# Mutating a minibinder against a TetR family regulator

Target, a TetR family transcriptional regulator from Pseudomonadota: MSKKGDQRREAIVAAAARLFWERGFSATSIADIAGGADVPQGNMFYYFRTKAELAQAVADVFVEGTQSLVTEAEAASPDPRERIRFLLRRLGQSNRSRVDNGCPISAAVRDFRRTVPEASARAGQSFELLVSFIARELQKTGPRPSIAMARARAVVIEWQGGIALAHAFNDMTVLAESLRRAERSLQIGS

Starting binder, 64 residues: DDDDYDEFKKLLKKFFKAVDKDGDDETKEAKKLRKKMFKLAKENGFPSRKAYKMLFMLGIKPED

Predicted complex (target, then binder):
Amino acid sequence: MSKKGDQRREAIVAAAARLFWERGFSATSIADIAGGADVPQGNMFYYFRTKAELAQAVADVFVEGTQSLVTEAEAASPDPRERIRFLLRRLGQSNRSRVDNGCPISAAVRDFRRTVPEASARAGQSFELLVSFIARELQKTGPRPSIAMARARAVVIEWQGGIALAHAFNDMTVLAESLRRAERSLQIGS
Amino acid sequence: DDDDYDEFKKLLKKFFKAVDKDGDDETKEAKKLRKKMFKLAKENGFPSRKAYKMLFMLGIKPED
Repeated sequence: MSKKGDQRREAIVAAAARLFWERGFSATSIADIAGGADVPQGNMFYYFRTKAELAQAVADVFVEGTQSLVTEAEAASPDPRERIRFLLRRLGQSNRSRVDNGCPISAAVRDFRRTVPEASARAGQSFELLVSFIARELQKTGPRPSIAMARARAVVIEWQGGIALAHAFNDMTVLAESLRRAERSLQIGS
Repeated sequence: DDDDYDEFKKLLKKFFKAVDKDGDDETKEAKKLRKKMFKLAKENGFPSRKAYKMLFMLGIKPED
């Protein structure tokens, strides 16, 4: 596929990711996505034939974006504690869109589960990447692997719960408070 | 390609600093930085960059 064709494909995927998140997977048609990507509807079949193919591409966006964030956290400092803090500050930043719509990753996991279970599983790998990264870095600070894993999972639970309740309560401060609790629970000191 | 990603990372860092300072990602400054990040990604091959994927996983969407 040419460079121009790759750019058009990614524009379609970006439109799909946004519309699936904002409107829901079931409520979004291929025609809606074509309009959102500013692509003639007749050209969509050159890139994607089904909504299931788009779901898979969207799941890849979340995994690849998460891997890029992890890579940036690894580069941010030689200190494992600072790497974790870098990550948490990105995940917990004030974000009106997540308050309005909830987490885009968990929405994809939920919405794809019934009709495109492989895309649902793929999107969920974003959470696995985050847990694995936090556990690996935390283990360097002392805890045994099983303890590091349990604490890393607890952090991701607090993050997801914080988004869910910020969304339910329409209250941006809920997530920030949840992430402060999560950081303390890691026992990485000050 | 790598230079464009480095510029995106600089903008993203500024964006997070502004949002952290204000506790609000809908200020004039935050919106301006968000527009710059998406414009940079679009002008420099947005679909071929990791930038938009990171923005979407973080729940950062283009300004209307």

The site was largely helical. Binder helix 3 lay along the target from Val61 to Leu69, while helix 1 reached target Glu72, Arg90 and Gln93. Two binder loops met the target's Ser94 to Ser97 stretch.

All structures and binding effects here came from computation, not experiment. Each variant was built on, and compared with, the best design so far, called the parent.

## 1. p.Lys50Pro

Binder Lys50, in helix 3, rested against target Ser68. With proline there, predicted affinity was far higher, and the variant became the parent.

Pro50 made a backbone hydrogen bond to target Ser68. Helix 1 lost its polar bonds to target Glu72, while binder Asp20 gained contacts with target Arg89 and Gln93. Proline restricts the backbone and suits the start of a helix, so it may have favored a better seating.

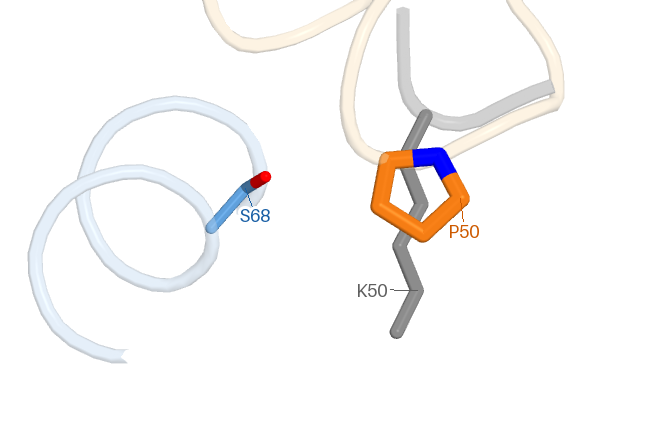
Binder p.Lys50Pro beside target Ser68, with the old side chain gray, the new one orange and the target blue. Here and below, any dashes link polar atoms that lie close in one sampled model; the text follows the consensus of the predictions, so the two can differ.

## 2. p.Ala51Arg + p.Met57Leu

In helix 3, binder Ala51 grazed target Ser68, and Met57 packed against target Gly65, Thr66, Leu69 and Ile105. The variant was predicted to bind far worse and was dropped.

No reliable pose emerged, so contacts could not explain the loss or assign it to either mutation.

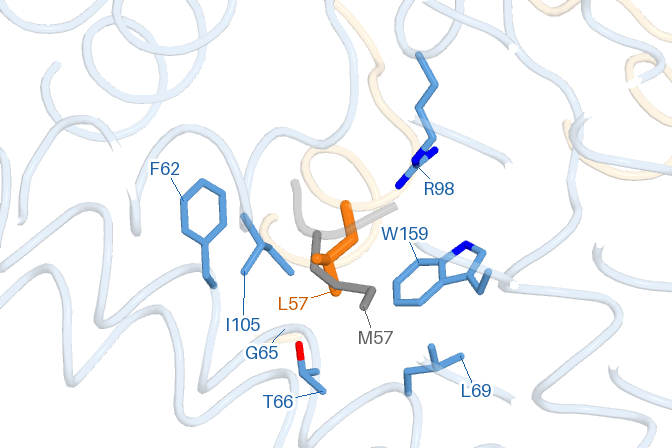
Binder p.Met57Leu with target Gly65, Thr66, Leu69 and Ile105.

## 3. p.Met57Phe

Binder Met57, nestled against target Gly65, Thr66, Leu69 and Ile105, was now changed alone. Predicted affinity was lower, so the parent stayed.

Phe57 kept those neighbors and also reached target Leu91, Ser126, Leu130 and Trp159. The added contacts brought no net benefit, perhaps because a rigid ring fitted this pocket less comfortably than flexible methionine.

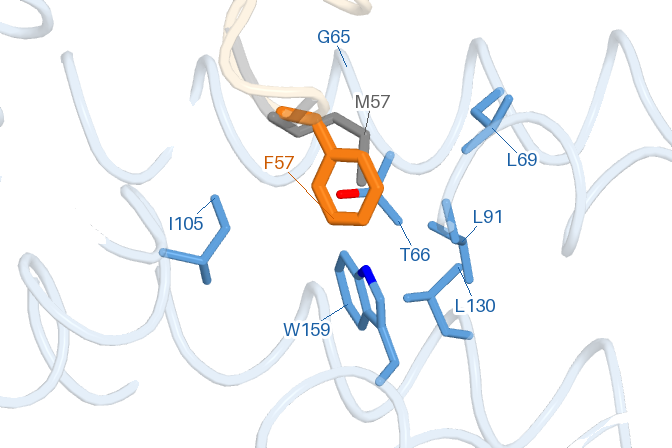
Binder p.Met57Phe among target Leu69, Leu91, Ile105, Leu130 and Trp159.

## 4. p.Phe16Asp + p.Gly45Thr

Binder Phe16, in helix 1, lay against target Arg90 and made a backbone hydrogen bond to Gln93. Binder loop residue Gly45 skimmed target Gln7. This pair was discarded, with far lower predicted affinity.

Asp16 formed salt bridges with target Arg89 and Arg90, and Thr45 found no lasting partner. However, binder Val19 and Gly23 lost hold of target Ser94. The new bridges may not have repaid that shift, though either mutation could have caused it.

TASK BRIEF: In the records above, find each line that holds the word "sequence"; copy all such lines.

OUTPUT:
Amino acid sequence: MSKKGDQRREAIVAAAARLFWERGFSATSIADIAGGADVPQGNMFYYFRTKAELAQAVADVFVEGTQSLVTEAEAASPDPRERIRFLLRRLGQSNRSRVDNGCPISAAVRDFRRTVPEASARAGQSFELLVSFIARELQKTGPRPSIAMARARAVVIEWQGGIALAHAFNDMTVLAESLRRAERSLQIGS
Amino acid sequence: DDDDYDEFKKLLKKFFKAVDKDGDDETKEAKKLRKKMFKLAKENGFPSRKAYKMLFMLGIKPED
Repeated sequence: MSKKGDQRREAIVAAAARLFWERGFSATSIADIAGGADVPQGNMFYYFRTKAELAQAVADVFVEGTQSLVTEAEAASPDPRERIRFLLRRLGQSNRSRVDNGCPISAAVRDFRRTVPEASARAGQSFELLVSFIARELQKTGPRPSIAMARARAVVIEWQGGIALAHAFNDMTVLAESLRRAERSLQIGS
Repeated sequence: DDDDYDEFKKLLKKFFKAVDKDGDDETKEAKKLRKKMFKLAKENGFPSRKAYKMLFMLGIKPED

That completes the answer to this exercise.